_What you have to do_
This task calls for copying every line in the data below that contains the word "against".

_Data to process_

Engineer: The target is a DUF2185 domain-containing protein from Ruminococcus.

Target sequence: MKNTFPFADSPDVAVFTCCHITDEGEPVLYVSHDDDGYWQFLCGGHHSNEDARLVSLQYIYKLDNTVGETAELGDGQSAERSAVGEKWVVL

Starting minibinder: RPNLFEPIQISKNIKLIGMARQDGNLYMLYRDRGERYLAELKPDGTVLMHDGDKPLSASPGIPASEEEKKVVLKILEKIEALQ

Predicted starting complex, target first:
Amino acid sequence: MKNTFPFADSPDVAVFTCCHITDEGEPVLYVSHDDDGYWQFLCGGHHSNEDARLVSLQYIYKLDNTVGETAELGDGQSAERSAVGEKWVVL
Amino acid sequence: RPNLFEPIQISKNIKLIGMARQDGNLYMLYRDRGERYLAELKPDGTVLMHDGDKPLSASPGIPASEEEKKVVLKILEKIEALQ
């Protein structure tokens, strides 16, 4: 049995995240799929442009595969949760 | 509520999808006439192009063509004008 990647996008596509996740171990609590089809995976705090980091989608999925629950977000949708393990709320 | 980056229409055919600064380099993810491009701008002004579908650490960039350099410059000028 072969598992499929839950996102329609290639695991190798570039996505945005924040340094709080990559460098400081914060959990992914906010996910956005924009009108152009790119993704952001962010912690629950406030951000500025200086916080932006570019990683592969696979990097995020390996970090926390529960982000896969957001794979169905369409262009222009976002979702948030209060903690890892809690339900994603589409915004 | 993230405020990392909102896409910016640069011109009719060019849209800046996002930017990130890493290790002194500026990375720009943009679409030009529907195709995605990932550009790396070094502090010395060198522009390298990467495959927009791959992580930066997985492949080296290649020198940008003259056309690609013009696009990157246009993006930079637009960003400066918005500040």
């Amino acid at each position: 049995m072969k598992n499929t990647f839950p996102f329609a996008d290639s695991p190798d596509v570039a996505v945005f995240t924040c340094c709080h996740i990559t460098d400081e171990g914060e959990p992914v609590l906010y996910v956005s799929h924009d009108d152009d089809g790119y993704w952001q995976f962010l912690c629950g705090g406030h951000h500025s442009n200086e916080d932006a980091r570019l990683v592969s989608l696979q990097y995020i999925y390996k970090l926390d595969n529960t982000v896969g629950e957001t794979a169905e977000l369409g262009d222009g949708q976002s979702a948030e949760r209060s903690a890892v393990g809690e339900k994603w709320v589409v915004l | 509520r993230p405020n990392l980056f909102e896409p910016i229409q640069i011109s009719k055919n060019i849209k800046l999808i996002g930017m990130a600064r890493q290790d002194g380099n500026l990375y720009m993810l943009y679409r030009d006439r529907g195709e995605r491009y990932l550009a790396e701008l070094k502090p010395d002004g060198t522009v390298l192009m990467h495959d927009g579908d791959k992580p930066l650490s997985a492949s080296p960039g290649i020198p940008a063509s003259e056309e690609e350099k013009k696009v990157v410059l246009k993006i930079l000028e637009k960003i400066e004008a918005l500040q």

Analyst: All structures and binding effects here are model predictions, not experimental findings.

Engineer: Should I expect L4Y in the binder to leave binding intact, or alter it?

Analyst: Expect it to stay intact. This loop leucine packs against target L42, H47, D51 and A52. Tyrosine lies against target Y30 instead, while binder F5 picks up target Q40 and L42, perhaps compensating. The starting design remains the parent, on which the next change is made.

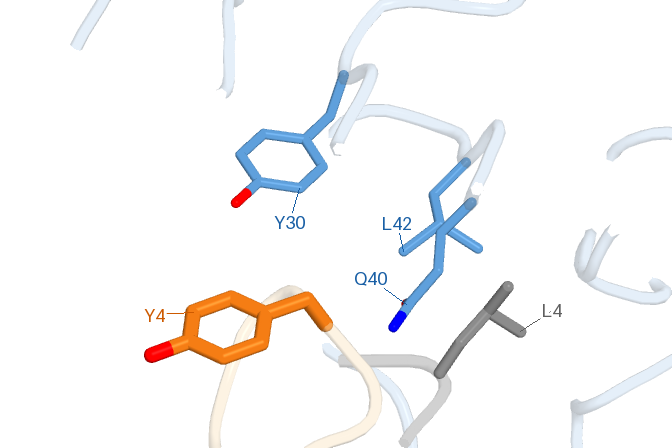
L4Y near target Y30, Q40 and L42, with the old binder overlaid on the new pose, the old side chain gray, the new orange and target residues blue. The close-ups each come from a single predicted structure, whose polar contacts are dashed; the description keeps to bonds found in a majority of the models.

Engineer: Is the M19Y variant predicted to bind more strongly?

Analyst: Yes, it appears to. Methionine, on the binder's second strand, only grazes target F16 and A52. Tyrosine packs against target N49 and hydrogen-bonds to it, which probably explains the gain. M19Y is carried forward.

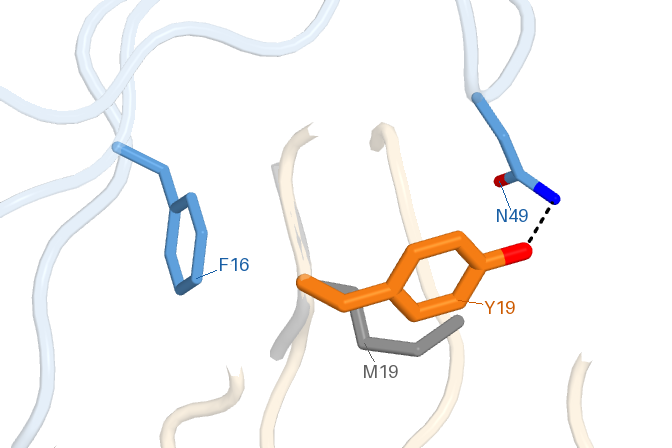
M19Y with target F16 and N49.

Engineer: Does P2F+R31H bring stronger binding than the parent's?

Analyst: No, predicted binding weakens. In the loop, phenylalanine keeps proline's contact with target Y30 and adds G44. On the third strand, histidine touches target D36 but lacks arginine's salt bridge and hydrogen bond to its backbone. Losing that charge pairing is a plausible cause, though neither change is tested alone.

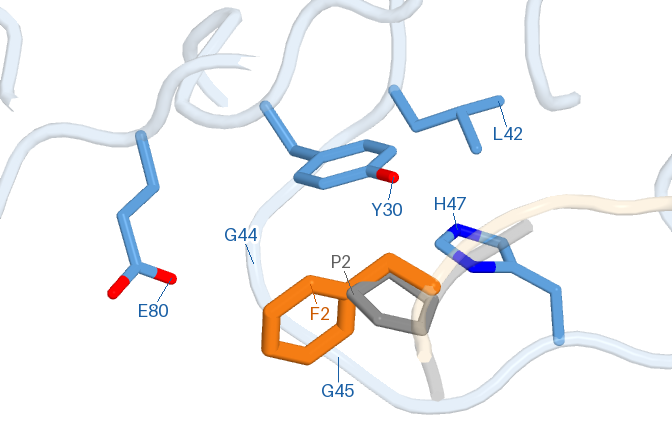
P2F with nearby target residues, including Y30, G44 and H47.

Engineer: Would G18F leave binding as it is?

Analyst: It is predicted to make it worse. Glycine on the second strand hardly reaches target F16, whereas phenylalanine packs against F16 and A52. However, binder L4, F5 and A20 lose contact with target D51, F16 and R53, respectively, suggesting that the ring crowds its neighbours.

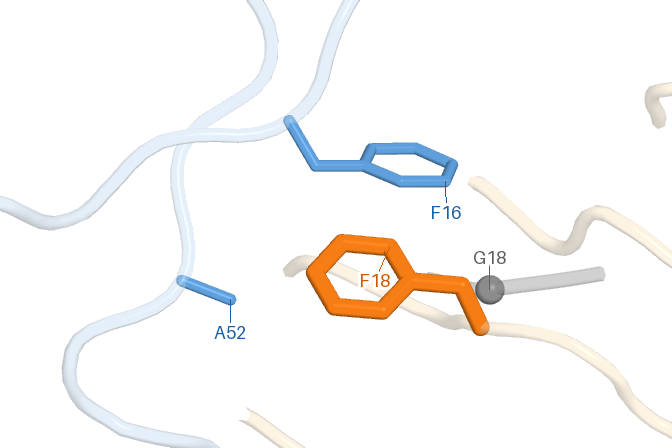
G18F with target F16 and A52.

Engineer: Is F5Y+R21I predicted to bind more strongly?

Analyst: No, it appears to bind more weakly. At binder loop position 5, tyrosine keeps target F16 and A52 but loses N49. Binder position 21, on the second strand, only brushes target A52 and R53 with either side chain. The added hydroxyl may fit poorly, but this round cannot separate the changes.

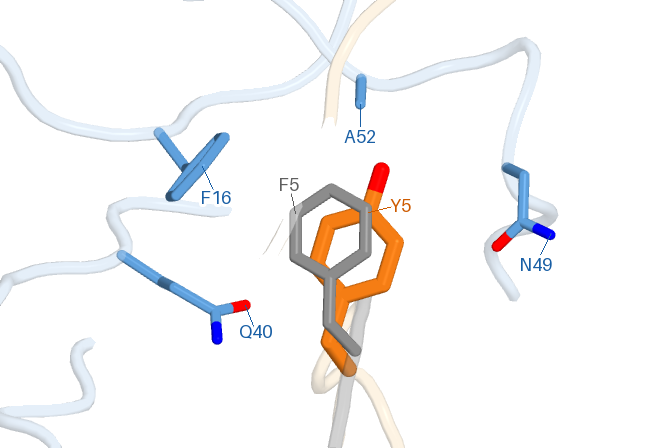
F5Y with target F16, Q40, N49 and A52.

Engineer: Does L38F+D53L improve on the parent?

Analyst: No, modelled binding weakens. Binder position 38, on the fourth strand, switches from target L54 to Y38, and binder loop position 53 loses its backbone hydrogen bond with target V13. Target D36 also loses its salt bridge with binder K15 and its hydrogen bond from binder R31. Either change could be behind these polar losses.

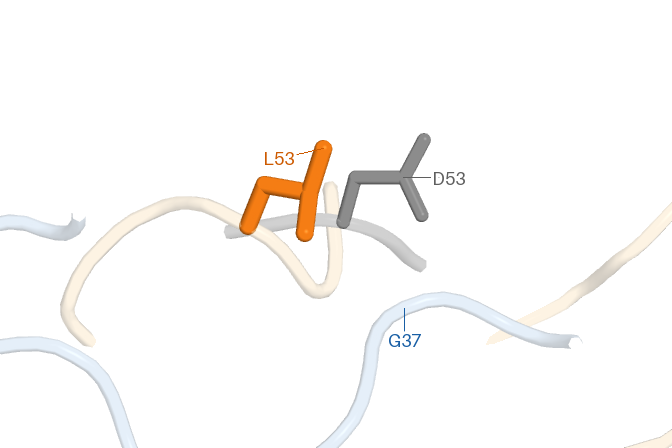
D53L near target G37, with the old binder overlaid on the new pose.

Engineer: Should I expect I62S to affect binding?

_Exercise response_
Analyst: Expect it to stay intact. This loop leucine packs against target L42, H47, D51 and A52. Tyrosine lies against target Y30 instead, while binder F5 picks up target Q40 and L42, perhaps compensating. The starting design remains the parent, on which the next change is made.
Analyst: Yes, it appears to. Methionine, on the binder's second strand, only grazes target F16 and A52. Tyrosine packs against target N49 and hydrogen-bonds to it, which probably explains the gain. M19Y is carried forward.
Analyst: It is predicted to make it worse. Glycine on the second strand hardly reaches target F16, whereas phenylalanine packs against F16 and A52. However, binder L4, F5 and A20 lose contact with target D51, F16 and R53, respectively, suggesting that the ring crowds its neighbours.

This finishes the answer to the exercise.